Integrable Systems and Topology of Isospectral Manifolds

TL;DR

This paper explores the complex topology of isospectral manifolds in integrable systems, especially where singularities prevent direct application of classical theorems, and introduces new results using the Volterra system.

Contribution

It extends the understanding of isospectral manifold topology beyond classical cases by analyzing zero-diagonal Jacobi matrices with the Volterra system.

Findings

Topology of isospectral varieties of zero-diagonal Jacobi matrices is characterized.

Flow methods can analyze topology even with singularities in the phase space.

New results generalize previous studies on Toda lattice and related systems.

Abstract

The well known Liouville-Arnold theorem says that if a level surface of integrals of an integrable system is compact and connected, then it is a torus. However, in some important examples of integrable systems the topology of a level surface of integrals is quite complicated.

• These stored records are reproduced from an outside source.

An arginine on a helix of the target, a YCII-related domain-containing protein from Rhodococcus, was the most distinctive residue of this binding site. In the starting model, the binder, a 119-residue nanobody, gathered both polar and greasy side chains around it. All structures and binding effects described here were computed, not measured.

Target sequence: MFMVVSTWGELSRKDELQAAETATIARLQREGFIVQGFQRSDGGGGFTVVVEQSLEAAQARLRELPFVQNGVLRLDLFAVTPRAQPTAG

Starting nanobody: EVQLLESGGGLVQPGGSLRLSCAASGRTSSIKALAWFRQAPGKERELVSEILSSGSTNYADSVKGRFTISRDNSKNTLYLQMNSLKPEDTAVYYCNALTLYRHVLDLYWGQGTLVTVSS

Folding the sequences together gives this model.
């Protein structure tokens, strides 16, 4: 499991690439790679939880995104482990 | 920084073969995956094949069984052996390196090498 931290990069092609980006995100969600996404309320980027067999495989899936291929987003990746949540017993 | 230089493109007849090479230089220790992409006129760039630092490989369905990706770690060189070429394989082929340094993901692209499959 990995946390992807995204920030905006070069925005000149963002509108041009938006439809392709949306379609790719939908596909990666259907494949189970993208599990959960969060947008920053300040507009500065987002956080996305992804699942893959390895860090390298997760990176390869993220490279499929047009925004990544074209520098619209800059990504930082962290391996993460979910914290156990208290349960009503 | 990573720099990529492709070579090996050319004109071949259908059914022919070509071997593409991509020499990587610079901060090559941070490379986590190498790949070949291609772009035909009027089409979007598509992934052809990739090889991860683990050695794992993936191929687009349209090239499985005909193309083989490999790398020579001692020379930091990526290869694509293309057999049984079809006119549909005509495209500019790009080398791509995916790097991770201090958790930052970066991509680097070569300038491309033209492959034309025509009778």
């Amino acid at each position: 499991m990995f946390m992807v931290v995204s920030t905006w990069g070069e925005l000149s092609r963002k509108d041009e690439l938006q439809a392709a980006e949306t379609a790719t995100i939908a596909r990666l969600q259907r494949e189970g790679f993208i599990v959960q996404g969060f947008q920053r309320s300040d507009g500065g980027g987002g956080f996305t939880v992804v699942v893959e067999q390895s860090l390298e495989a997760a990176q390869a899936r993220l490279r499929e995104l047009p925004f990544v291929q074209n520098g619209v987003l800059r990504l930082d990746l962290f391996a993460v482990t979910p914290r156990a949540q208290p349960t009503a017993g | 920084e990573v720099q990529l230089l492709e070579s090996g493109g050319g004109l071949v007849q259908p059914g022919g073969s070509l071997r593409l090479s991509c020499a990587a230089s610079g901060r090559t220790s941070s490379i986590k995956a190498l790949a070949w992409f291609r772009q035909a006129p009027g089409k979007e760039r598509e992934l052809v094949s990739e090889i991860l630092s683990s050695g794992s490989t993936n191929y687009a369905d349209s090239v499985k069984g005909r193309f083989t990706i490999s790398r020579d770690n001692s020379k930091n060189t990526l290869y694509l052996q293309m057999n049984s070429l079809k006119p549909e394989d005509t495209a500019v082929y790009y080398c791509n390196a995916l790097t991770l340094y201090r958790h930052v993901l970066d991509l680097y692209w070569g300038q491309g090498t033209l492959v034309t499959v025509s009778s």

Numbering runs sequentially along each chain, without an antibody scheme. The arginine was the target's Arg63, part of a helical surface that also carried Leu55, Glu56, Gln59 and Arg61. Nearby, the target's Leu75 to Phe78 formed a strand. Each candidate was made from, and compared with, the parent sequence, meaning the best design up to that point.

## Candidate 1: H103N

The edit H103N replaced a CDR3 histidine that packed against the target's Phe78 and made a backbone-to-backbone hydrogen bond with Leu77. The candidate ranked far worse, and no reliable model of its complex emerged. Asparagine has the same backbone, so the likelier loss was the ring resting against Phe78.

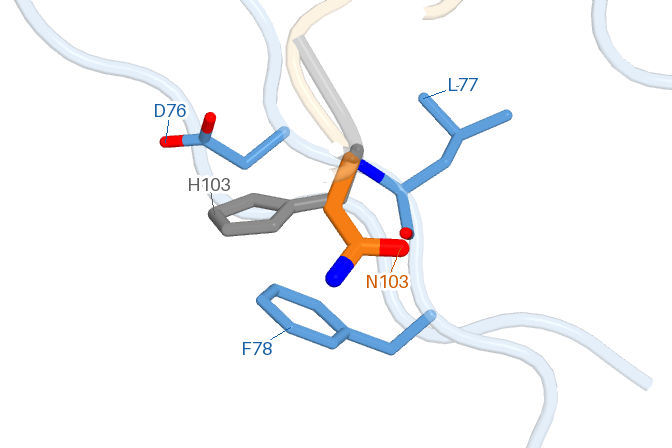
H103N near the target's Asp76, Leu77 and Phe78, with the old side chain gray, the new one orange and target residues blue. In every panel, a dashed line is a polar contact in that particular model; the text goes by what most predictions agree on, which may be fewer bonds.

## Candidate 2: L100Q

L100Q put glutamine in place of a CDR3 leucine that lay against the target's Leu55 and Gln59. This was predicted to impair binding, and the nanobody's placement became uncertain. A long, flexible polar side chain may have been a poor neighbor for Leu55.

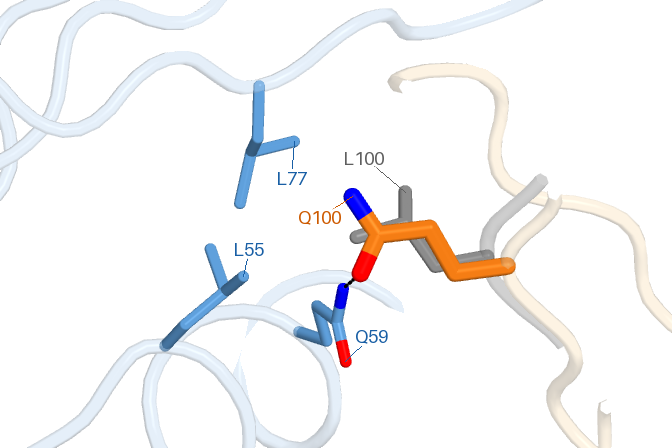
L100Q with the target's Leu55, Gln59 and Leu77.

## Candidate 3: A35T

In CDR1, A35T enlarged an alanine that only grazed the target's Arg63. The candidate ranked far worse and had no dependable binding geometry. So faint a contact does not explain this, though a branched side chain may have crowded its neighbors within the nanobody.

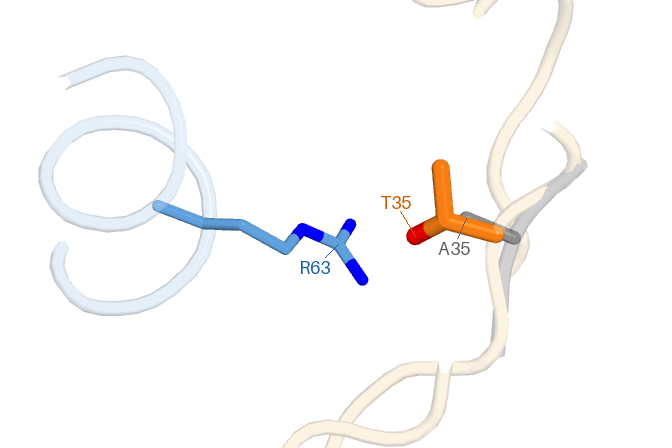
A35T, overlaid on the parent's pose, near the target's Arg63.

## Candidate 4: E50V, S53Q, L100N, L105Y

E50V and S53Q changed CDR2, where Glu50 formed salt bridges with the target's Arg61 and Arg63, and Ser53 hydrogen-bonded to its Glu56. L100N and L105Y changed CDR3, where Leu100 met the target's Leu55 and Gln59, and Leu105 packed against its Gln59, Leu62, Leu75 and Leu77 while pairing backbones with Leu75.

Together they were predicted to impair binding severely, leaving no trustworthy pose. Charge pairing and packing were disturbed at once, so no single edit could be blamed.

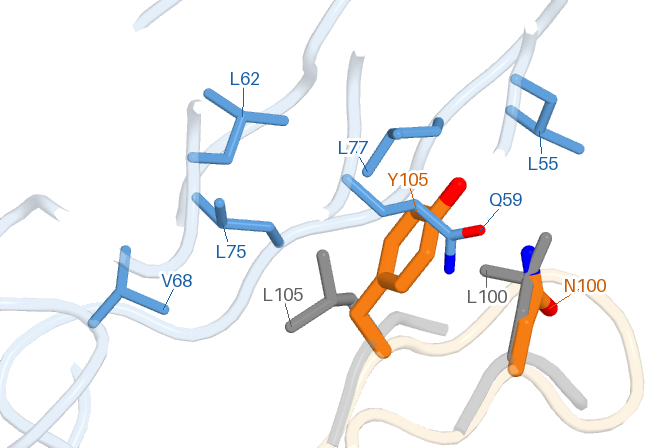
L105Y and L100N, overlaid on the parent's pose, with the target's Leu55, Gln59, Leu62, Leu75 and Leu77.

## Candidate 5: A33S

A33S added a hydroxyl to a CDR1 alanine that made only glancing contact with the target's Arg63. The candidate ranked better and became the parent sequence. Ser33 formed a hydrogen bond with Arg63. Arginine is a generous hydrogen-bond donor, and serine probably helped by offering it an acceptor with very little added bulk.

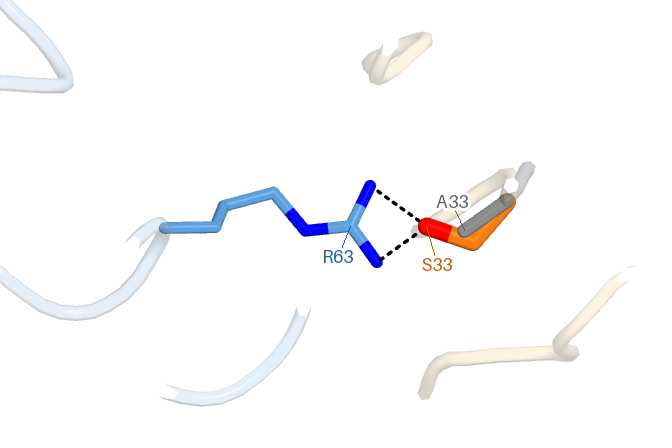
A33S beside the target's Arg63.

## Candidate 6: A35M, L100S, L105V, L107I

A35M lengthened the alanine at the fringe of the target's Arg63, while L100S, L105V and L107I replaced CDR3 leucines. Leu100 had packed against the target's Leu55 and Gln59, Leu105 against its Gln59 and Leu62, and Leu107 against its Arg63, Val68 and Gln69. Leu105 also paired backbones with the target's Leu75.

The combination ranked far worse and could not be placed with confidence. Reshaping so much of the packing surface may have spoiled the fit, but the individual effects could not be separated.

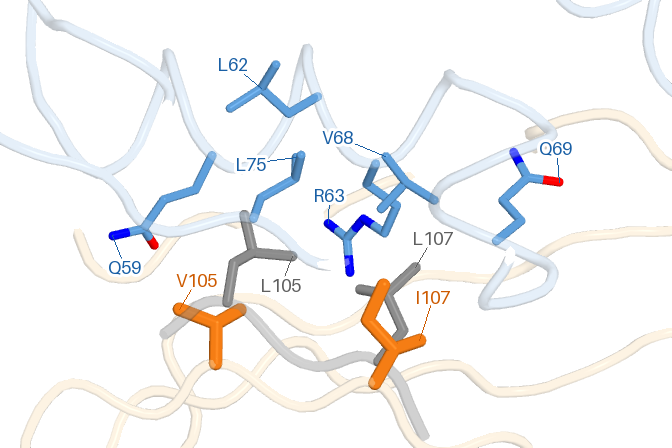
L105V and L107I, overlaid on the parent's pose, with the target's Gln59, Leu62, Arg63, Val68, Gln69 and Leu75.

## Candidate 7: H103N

This is due to the fact that in these examples the phase space has points where either the Hamiltonian is singular or the symplectic form is singular or degenerate. In such situations the Liouville-Arnold theorem does not apply. However, sometimes it is possible to define the corresponding flow on the whole level surface of integrals and use this flow to investigate the topology. Tomei (1982) and Fried (1986) used the Toda lattice to study the topology of the isospectral variety of Jacobi matrices. We recall these results and we also expose new results concerning the topology of the isospectral variety of zero-diagonal Jacobi matrices. This topology is studied using the Volterra system.